## Data for analysis
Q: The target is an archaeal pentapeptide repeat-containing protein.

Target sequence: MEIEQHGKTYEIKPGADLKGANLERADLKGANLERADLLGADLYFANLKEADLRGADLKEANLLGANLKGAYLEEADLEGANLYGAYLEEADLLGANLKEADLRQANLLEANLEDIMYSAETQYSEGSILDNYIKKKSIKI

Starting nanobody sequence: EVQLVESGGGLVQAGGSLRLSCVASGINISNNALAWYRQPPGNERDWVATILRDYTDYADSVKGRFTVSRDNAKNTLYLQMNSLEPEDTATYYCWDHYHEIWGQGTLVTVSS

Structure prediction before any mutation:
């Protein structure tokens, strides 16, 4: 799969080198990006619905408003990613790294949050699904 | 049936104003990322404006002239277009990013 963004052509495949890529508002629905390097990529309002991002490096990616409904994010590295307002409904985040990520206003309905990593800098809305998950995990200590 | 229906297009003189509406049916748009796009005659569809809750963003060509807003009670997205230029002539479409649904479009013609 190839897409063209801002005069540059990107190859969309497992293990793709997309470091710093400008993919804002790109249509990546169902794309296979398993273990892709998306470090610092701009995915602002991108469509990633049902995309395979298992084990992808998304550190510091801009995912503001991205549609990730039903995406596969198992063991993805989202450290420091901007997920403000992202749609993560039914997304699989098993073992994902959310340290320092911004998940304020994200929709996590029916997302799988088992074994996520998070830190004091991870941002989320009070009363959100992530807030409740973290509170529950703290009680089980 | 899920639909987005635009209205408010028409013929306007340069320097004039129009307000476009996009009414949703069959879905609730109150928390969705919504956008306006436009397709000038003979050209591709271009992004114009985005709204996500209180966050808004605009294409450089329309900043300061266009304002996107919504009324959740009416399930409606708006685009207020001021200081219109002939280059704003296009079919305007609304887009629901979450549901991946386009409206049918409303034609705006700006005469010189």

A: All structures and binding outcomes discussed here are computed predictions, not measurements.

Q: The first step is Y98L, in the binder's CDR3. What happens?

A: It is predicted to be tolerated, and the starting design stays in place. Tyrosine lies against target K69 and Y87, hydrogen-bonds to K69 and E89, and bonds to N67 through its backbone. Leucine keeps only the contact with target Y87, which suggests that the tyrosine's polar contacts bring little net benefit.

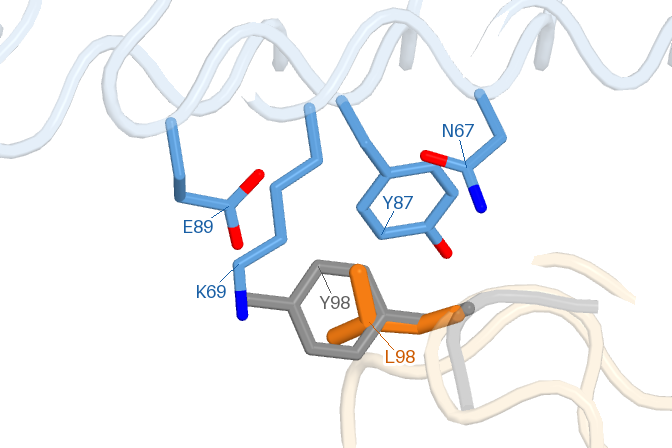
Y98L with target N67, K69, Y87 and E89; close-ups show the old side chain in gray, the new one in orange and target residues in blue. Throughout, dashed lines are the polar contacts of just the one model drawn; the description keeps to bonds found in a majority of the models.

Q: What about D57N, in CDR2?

## Problem to solve
Everything from the line containing "A: All structures" through the line containing "A: It is predicted" in the material above should be retyped exactly, both ends included, and nothing more.

## Response
A: All structures and binding outcomes discussed here are computed predictions, not measurements.

Q: The first step is Y98L, in the binder's CDR3. What happens?

A: It is predicted to be tolerated, and the starting design stays in place. Tyrosine lies against target K69 and Y87, hydrogen-bonds to K69 and E89, and bonds to N67 through its backbone. Leucine keeps only the contact with target Y87, which suggests that the tyrosine's polar contacts bring little net benefit.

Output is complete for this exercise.